- [Exercise brief]
Find how many lines of the following entries contain "chain". Reply with the number alone.

- [Study material]
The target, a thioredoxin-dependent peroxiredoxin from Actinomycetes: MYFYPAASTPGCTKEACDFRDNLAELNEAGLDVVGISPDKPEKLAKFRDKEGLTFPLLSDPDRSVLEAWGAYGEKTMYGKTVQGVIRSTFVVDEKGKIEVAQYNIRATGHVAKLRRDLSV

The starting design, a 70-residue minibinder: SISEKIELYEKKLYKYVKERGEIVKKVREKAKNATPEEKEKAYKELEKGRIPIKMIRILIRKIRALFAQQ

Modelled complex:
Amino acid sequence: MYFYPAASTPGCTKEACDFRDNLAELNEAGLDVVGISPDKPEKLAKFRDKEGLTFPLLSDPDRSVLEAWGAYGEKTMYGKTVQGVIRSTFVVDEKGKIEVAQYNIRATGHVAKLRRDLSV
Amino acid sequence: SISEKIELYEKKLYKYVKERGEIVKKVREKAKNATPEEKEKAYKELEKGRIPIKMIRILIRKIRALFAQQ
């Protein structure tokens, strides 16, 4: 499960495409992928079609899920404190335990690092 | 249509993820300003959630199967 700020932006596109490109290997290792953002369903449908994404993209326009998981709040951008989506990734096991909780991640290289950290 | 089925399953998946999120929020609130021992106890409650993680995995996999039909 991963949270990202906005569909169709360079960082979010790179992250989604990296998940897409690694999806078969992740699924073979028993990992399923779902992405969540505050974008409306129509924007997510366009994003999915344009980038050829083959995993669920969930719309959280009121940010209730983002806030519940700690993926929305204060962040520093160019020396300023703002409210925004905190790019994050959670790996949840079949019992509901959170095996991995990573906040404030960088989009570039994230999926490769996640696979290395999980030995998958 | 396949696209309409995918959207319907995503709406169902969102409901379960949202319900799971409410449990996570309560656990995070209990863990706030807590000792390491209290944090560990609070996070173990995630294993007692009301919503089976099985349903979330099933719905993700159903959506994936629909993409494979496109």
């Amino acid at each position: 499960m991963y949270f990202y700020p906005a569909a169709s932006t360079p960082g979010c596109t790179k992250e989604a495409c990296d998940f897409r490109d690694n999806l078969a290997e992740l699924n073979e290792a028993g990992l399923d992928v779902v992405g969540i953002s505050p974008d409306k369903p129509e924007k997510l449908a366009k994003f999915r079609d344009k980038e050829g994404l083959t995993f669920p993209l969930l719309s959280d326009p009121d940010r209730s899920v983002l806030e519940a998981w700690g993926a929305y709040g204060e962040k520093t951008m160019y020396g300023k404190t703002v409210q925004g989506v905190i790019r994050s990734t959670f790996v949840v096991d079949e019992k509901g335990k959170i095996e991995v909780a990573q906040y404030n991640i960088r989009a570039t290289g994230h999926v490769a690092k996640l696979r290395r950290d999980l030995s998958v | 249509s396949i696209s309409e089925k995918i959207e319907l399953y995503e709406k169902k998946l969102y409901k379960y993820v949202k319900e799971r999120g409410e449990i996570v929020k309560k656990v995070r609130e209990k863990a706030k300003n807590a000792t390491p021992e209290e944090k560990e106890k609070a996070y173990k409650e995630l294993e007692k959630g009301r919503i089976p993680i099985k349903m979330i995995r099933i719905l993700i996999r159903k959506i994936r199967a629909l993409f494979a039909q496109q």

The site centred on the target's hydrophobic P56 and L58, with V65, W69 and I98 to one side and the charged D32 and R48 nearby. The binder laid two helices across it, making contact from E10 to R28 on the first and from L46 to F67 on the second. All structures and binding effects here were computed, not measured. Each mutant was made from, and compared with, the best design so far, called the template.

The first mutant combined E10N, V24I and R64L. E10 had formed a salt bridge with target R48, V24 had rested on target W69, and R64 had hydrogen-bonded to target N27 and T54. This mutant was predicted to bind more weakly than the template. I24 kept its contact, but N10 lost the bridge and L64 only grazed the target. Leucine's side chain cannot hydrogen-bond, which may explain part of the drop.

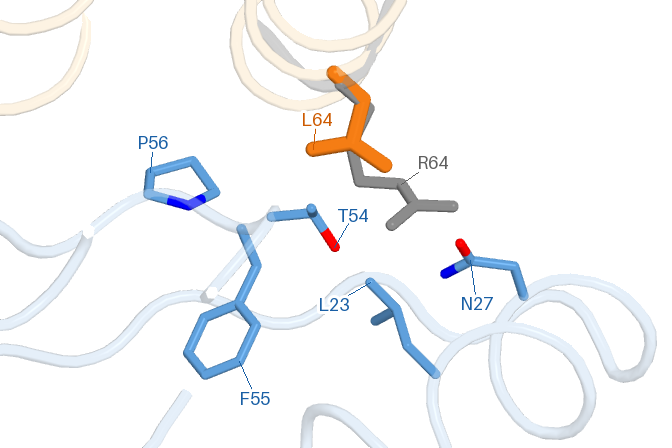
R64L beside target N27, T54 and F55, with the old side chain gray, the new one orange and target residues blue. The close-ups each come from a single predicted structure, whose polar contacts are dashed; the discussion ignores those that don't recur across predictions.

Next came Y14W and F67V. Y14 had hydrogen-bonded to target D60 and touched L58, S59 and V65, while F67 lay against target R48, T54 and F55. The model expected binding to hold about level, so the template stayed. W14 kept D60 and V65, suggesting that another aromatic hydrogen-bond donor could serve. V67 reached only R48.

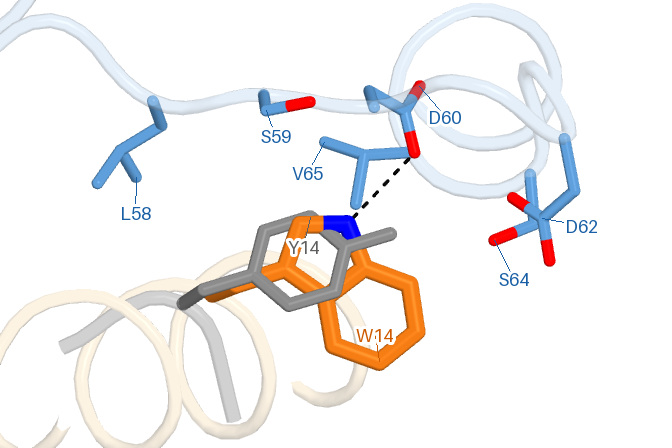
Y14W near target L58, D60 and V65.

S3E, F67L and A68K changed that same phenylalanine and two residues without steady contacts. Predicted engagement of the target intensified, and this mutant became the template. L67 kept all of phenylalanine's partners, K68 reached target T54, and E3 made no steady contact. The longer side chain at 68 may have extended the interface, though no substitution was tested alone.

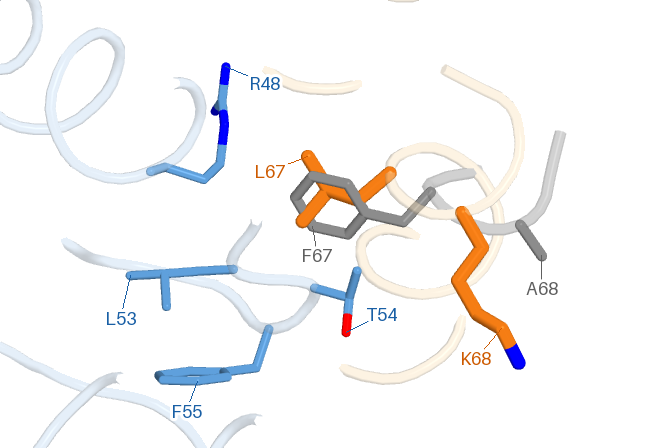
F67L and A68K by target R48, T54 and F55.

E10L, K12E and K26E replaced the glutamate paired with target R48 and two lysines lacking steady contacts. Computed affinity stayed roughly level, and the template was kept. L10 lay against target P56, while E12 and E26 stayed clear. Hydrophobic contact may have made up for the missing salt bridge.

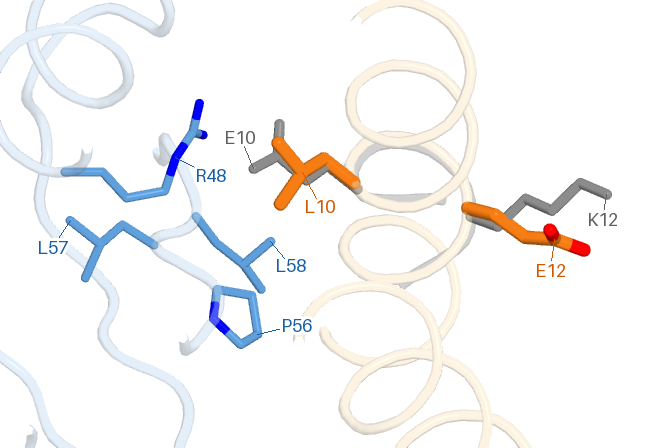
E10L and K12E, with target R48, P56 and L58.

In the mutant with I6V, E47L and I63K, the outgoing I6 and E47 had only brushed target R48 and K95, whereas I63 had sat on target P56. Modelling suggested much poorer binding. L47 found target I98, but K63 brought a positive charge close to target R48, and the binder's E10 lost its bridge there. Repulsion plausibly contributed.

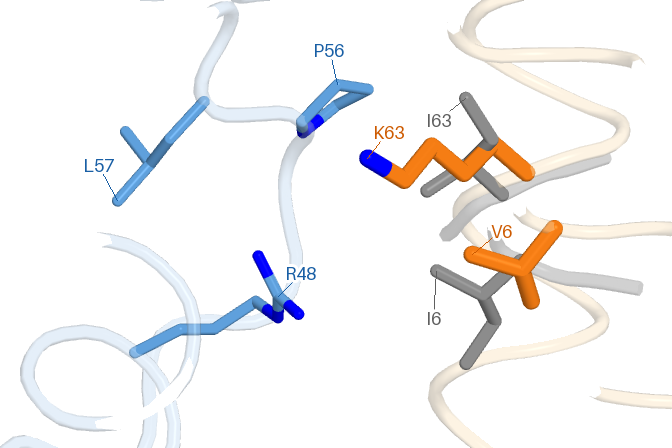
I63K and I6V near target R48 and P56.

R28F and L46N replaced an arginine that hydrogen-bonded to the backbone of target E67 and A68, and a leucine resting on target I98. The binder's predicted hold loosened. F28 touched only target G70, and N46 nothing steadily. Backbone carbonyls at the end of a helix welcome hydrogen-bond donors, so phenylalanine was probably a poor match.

- [The answer]
3